◆ **WHAT YOU SHOULD DO**
Reproduce every entry below exactly, minus the pictures.

>>>

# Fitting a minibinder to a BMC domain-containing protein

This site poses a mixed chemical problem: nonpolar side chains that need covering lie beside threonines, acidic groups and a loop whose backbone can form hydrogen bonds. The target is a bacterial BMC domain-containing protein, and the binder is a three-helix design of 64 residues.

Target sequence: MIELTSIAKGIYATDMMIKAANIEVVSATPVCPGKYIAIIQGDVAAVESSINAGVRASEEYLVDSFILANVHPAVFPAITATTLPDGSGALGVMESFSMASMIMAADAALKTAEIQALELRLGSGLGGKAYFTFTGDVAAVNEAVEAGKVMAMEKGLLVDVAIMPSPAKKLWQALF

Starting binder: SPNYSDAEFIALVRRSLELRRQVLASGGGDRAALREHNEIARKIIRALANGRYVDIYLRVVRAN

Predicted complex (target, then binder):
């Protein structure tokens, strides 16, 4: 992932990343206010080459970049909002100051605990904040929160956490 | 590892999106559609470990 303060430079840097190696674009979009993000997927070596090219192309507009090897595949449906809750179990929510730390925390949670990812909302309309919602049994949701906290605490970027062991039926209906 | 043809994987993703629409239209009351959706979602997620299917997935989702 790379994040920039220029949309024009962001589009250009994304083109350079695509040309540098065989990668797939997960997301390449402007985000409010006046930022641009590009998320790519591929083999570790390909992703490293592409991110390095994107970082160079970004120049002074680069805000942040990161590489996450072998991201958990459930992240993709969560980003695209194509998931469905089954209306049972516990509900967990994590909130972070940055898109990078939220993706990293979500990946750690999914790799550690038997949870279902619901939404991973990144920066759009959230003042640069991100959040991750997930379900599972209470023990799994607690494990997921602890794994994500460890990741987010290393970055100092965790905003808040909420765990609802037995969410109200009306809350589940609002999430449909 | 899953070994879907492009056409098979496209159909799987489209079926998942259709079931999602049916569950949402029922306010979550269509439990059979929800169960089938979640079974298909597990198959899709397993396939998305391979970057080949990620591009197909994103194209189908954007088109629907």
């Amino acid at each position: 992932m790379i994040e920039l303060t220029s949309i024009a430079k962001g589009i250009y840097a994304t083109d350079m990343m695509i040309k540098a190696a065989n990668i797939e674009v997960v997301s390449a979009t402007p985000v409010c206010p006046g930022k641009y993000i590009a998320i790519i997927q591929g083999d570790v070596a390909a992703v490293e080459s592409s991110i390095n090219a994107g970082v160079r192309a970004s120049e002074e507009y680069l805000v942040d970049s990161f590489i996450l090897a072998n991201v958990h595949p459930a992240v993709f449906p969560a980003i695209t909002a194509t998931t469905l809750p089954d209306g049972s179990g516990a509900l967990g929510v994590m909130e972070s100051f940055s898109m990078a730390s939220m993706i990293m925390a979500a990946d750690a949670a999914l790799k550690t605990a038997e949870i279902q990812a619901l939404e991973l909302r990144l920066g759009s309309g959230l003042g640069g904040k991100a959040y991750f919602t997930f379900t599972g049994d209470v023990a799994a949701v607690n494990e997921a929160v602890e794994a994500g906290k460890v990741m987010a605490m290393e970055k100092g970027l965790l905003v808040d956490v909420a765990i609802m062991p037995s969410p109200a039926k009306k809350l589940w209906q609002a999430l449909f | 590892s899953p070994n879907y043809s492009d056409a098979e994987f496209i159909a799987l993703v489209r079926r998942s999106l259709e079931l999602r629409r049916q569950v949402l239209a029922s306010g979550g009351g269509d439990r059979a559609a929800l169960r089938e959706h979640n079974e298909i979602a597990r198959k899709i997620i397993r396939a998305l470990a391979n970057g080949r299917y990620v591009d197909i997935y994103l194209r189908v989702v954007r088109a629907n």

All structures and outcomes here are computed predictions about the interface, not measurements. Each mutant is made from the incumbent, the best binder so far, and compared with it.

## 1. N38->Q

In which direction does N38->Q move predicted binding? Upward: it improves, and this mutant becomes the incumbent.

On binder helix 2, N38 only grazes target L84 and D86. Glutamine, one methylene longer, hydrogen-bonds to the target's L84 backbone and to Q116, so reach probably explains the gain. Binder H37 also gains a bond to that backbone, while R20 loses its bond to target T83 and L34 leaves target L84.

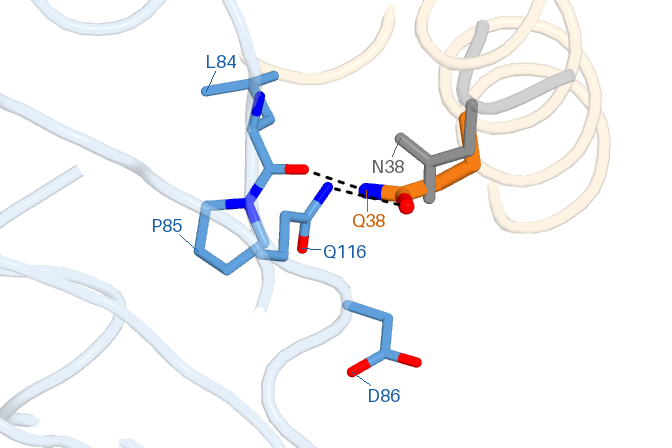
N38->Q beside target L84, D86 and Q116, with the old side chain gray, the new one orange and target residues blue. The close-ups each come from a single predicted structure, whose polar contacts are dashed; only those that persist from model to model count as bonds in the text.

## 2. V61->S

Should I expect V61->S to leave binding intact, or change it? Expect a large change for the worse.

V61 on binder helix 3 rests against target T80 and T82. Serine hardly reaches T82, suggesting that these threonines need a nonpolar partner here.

<<<

◆ **EXERCISE OUTPUT**
# Fitting a minibinder to a BMC domain-containing protein

This site poses a mixed chemical problem: nonpolar side chains that need covering lie beside threonines, acidic groups and a loop whose backbone can form hydrogen bonds. The target is a bacterial BMC domain-containing protein, and the binder is a three-helix design of 64 residues.

Target sequence: MIELTSIAKGIYATDMMIKAANIEVVSATPVCPGKYIAIIQGDVAAVESSINAGVRASEEYLVDSFILANVHPAVFPAITATTLPDGSGALGVMESFSMASMIMAADAALKTAEIQALELRLGSGLGGKAYFTFTGDVAAVNEAVEAGKVMAMEKGLLVDVAIMPSPAKKLWQALF

Starting binder: SPNYSDAEFIALVRRSLELRRQVLASGGGDRAALREHNEIARKIIRALANGRYVDIYLRVVRAN

Predicted complex (target, then binder):
């Protein structure tokens, strides 16, 4: 992932990343206010080459970049909002100051605990904040929160956490 | 590892999106559609470990 303060430079840097190696674009979009993000997927070596090219192309507009090897595949449906809750179990929510730390925390949670990812909302309309919602049994949701906290605490970027062991039926209906 | 043809994987993703629409239209009351959706979602997620299917997935989702 790379994040920039220029949309024009962001589009250009994304083109350079695509040309540098065989990668797939997960997301390449402007985000409010006046930022641009590009998320790519591929083999570790390909992703490293592409991110390095994107970082160079970004120049002074680069805000942040990161590489996450072998991201958990459930992240993709969560980003695209194509998931469905089954209306049972516990509900967990994590909130972070940055898109990078939220993706990293979500990946750690999914790799550690038997949870279902619901939404991973990144920066759009959230003042640069991100959040991750997930379900599972209470023990799994607690494990997921602890794994994500460890990741987010290393970055100092965790905003808040909420765990609802037995969410109200009306809350589940609002999430449909 | 899953070994879907492009056409098979496209159909799987489209079926998942259709079931999602049916569950949402029922306010979550269509439990059979929800169960089938979640079974298909597990198959899709397993396939998305391979970057080949990620591009197909994103194209189908954007088109629907």
């Amino acid at each position: 992932m790379i994040e920039l303060t220029s949309i024009a430079k962001g589009i250009y840097a994304t083109d350079m990343m695509i040309k540098a190696a065989n990668i797939e674009v997960v997301s390449a979009t402007p985000v409010c206010p006046g930022k641009y993000i590009a998320i790519i997927q591929g083999d570790v070596a390909a992703v490293e080459s592409s991110i390095n090219a994107g970082v160079r192309a970004s120049e002074e507009y680069l805000v942040d970049s990161f590489i996450l090897a072998n991201v958990h595949p459930a992240v993709f449906p969560a980003i695209t909002a194509t998931t469905l809750p089954d209306g049972s179990g516990a509900l967990g929510v994590m909130e972070s100051f940055s898109m990078a730390s939220m993706i990293m925390a979500a990946d750690a949670a999914l790799k550690t605990a038997e949870i279902q990812a619901l939404e991973l909302r990144l920066g759009s309309g959230l003042g640069g904040k991100a959040y991750f919602t997930f379900t599972g049994d209470v023990a799994a949701v607690n494990e997921a929160v602890e794994a994500g906290k460890v990741m987010a605490m290393e970055k100092g970027l965790l905003v808040d956490v909420a765990i609802m062991p037995s969410p109200a039926k009306k809350l589940w209906q609002a999430l449909f | 590892s899953p070994n879907y043809s492009d056409a098979e994987f496209i159909a799987l993703v489209r079926r998942s999106l259709e079931l999602r629409r049916q569950v949402l239209a029922s306010g979550g009351g269509d439990r059979a559609a929800l169960r089938e959706h979640n079974e298909i979602a597990r198959k899709i997620i397993r396939a998305l470990a391979n970057g080949r299917y990620v591009d197909i997935y994103l194209r189908v989702v954007r088109a629907n």

All structures and outcomes here are computed predictions about the interface, not measurements. Each mutant is made from the incumbent, the best binder so far, and compared with it.

## 1. N38->Q

In which direction does N38->Q move predicted binding? Upward: it improves, and this mutant becomes the incumbent.

On binder helix 2, N38 only grazes target L84 and D86. Glutamine, one methylene longer, hydrogen-bonds to the target's L84 backbone and to Q116, so reach probably explains the gain. Binder H37 also gains a bond to that backbone, while R20 loses its bond to target T83 and L34 leaves target L84.

N38->Q beside target L84, D86 and Q116, with the old side chain gray, the new one orange and target residues blue. The close-ups each come from a single predicted structure, whose polar contacts are dashed; only those that persist from model to model count as bonds in the text.

## 2. V61->S

Should I expect V61->S to leave binding intact, or change it? Expect a large change for the worse.

V61 on binder helix 3 rests against target T80 and T82. Serine hardly reaches T82, suggesting that these threonines need a nonpolar partner here.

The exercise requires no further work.